BEGIN RECORDS FOR THE EXERCISE

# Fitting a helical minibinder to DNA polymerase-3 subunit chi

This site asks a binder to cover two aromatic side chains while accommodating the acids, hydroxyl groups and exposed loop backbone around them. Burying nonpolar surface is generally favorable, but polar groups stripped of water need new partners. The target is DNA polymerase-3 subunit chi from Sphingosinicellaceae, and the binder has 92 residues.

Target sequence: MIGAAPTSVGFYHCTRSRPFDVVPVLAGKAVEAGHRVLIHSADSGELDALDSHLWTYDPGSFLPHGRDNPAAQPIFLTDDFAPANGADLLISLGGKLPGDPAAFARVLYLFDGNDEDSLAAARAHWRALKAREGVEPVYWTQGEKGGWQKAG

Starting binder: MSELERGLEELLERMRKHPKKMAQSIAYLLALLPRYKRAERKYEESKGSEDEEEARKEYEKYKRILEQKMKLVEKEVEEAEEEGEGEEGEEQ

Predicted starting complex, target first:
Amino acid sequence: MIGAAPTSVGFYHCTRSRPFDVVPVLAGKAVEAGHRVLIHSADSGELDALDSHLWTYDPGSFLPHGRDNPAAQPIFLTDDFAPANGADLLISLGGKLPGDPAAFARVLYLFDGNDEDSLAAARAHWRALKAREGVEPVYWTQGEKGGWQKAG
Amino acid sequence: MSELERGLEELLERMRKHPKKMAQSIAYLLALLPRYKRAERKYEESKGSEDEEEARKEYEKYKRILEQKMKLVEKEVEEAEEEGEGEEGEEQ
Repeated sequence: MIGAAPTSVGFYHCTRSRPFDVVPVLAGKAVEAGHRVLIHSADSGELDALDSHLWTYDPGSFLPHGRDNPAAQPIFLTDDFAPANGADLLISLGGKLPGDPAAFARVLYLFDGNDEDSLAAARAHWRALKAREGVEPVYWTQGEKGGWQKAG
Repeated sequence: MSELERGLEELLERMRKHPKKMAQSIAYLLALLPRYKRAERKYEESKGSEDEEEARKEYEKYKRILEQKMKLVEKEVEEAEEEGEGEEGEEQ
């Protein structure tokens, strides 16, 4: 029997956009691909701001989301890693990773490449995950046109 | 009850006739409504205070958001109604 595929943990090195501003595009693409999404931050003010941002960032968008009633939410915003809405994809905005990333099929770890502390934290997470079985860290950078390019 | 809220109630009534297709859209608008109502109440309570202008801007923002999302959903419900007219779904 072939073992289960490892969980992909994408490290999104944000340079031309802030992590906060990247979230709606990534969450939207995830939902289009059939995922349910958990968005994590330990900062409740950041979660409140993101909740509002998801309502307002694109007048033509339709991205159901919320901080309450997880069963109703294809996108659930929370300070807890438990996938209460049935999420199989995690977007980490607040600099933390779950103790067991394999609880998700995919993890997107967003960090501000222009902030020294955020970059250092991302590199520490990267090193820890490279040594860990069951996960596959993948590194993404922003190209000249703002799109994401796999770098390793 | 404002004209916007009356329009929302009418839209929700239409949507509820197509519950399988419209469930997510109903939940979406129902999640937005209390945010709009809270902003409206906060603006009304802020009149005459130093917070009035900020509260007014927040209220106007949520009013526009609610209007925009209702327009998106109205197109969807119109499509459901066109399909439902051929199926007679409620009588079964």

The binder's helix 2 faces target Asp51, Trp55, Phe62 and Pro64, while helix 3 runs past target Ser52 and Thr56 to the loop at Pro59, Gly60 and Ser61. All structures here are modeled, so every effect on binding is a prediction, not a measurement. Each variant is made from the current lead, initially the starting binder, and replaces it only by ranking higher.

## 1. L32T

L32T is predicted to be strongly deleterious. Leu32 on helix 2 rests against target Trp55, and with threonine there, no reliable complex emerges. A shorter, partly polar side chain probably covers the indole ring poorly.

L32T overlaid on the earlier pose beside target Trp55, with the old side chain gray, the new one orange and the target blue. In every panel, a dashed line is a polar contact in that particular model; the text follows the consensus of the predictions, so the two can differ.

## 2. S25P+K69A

END RECORDS FOR THE EXERCISE

DESCRIPTION OF THE TASK: Copy every line from the records above that contains the word "MSELERGLEELLERMRKHPKKMAQSIAYLLALLPRYKRAERKYEESKGSEDEEEARKEYEKYKRILEQKMKLVEKEVEEAEEEGEGEEGEEQ".

TASK RESPONSE:
Starting binder: MSELERGLEELLERMRKHPKKMAQSIAYLLALLPRYKRAERKYEESKGSEDEEEARKEYEKYKRILEQKMKLVEKEVEEAEEEGEGEEGEEQ
Amino acid sequence: MSELERGLEELLERMRKHPKKMAQSIAYLLALLPRYKRAERKYEESKGSEDEEEARKEYEKYKRILEQKMKLVEKEVEEAEEEGEGEEGEEQ
Repeated sequence: MSELERGLEELLERMRKHPKKMAQSIAYLLALLPRYKRAERKYEESKGSEDEEEARKEYEKYKRILEQKMKLVEKEVEEAEEEGEGEEGEEQ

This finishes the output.